---------- RECORDS TO PROCESS
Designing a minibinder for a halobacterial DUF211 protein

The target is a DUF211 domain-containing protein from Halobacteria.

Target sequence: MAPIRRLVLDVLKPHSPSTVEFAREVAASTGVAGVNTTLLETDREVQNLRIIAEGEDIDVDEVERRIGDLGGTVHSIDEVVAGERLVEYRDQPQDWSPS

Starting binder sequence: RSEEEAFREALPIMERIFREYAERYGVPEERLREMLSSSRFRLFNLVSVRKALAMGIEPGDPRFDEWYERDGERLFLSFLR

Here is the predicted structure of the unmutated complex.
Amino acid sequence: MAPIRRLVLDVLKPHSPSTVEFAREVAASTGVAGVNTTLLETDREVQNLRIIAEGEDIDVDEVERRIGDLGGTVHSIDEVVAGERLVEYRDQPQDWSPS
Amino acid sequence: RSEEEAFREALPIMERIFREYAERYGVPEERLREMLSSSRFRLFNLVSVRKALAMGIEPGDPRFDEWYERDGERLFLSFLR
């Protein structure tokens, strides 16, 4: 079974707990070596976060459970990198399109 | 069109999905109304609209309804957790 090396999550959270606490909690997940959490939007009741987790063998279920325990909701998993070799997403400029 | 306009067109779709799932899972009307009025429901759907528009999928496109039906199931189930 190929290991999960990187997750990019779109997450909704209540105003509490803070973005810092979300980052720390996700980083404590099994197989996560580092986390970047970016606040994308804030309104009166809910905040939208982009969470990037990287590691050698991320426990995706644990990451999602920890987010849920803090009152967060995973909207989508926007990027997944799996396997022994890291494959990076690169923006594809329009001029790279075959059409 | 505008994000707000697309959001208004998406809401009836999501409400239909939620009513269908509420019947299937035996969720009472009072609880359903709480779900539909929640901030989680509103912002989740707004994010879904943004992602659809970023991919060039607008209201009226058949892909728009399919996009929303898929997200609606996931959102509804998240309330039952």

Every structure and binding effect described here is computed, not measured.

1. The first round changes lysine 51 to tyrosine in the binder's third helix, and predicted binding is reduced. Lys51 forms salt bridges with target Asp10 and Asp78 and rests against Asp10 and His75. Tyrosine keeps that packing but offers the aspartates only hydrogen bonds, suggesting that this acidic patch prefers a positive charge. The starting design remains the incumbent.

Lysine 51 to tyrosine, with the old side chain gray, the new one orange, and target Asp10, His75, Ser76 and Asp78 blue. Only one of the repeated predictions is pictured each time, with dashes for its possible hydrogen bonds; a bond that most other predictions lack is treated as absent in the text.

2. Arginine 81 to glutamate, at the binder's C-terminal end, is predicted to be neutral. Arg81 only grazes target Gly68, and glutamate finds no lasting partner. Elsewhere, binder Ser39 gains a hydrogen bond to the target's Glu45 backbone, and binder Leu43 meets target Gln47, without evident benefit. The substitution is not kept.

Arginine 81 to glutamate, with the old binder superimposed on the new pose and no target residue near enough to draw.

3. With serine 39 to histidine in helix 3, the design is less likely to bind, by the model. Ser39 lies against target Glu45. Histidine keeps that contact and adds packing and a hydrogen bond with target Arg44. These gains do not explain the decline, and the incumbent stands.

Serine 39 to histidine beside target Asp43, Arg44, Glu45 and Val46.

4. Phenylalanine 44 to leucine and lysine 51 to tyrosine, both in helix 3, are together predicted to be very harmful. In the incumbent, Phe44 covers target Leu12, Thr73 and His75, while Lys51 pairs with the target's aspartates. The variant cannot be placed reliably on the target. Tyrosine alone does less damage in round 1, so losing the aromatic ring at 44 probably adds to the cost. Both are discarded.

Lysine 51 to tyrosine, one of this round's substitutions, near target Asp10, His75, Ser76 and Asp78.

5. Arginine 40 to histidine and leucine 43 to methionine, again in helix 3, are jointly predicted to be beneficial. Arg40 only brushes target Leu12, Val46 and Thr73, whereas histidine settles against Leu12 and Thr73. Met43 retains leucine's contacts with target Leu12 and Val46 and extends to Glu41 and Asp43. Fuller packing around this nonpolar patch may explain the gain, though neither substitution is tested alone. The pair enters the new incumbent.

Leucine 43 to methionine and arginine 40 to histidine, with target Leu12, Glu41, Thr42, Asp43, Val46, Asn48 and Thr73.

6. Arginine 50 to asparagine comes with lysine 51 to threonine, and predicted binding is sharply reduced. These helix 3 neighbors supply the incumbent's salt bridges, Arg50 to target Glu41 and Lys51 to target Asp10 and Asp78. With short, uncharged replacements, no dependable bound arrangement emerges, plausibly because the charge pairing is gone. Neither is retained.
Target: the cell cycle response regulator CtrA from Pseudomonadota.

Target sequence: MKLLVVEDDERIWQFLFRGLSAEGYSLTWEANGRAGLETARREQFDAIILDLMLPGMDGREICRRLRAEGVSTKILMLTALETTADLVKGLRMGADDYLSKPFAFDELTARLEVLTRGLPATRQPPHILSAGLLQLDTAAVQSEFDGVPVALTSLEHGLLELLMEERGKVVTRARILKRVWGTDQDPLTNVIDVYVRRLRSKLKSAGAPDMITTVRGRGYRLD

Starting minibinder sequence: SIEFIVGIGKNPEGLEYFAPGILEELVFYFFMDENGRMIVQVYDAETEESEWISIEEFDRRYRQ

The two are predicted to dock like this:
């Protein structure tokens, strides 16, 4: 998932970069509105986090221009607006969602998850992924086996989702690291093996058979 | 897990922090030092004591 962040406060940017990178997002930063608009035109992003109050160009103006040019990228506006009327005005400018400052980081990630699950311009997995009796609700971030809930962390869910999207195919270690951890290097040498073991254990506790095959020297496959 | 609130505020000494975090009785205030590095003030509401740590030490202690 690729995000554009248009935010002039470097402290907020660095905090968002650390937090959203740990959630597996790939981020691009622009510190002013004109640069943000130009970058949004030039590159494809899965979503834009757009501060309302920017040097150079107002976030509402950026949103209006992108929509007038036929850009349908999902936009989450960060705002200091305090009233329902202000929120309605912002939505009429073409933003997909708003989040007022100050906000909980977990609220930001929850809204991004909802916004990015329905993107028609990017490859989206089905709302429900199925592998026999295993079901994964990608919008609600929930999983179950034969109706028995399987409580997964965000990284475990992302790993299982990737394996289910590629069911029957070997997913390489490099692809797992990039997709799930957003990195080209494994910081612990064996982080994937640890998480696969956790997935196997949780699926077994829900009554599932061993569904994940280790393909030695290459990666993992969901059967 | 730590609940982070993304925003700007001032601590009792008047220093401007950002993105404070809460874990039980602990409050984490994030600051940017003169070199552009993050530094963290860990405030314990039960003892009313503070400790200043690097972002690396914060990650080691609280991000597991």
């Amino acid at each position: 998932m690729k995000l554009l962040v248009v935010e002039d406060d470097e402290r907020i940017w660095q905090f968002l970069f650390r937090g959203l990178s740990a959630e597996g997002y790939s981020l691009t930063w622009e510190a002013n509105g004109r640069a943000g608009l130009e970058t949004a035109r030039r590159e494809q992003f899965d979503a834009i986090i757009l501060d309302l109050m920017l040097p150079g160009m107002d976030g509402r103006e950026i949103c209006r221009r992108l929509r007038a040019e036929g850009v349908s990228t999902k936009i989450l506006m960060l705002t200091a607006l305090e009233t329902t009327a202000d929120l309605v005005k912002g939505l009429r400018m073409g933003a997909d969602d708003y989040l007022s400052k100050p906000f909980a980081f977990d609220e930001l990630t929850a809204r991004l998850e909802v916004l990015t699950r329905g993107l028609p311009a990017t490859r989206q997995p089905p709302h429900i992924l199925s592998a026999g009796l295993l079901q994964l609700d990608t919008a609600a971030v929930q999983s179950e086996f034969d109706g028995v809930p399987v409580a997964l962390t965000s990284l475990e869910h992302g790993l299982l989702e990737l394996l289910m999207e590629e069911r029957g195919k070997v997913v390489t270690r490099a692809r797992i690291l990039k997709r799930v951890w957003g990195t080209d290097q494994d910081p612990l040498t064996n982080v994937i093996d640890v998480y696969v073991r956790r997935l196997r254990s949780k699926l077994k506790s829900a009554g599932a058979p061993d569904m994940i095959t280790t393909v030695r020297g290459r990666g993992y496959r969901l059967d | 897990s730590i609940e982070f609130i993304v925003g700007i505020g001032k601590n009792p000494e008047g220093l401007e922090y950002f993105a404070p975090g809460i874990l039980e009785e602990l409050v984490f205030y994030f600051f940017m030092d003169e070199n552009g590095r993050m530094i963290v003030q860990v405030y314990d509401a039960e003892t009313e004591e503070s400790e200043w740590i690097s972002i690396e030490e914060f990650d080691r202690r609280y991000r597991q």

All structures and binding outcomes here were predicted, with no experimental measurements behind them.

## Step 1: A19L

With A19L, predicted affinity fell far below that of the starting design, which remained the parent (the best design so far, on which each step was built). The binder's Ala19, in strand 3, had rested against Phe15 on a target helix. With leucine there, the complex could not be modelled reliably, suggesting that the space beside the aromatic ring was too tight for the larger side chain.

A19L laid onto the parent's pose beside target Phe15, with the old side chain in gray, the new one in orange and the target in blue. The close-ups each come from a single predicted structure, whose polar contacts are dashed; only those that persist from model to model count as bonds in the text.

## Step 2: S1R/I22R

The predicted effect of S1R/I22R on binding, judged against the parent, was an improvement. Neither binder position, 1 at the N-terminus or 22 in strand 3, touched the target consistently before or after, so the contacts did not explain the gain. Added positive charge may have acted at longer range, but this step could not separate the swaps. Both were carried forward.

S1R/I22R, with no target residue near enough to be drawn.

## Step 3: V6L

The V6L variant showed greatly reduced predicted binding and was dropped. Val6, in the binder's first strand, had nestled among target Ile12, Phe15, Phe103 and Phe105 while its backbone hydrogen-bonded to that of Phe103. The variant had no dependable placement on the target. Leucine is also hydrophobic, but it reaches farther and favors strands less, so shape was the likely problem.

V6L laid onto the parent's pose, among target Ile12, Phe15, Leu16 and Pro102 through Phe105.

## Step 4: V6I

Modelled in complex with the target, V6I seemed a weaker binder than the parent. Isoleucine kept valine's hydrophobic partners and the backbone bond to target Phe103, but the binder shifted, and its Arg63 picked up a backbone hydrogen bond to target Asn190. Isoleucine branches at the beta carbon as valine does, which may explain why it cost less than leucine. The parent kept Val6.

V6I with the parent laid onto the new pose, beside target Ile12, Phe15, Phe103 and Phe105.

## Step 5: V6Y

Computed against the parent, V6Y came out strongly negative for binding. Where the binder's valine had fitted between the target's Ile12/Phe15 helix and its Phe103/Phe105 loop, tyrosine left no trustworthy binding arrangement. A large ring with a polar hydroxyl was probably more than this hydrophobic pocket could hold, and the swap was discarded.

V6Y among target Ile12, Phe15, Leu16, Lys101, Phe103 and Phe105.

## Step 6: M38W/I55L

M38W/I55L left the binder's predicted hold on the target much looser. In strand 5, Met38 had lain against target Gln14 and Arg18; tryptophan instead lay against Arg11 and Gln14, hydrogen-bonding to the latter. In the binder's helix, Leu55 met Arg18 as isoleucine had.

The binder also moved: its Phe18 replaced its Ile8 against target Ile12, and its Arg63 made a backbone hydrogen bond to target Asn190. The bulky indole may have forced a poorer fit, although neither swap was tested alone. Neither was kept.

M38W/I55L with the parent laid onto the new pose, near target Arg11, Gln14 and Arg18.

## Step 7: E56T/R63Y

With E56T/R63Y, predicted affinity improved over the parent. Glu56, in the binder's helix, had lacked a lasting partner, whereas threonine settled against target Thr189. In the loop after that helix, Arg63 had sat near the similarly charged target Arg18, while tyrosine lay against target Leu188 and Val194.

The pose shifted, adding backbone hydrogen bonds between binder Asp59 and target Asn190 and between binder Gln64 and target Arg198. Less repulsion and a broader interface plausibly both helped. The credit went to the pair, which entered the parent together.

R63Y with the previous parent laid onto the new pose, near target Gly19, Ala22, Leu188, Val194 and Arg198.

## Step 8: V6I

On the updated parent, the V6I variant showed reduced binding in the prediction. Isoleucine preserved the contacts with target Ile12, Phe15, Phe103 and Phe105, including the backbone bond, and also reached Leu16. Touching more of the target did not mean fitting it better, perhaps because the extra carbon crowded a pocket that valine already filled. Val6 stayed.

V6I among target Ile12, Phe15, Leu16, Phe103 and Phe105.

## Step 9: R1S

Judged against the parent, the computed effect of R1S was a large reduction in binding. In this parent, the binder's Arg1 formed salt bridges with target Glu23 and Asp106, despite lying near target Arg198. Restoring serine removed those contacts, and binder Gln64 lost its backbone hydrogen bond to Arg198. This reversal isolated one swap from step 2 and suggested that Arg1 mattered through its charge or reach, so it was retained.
--------------------
Work through the records above. Copy every line with the string "loop".

Computed against the parent, V6Y came out strongly negative for binding. Where the binder's valine had fitted between the target's Ile12/Phe15 helix and its Phe103/Phe105 loop, tyrosine left no trustworthy binding arrangement. A large ring with a polar hydroxyl was probably more than this hydrophobic pocket could hold, and the swap was discarded.
With E56T/R63Y, predicted affinity improved over the parent. Glu56, in the binder's helix, had lacked a lasting partner, whereas threonine settled against target Thr189. In the loop after that helix, Arg63 had sat near the similarly charged target Arg18, while tyrosine lay against target Leu188 and Val194.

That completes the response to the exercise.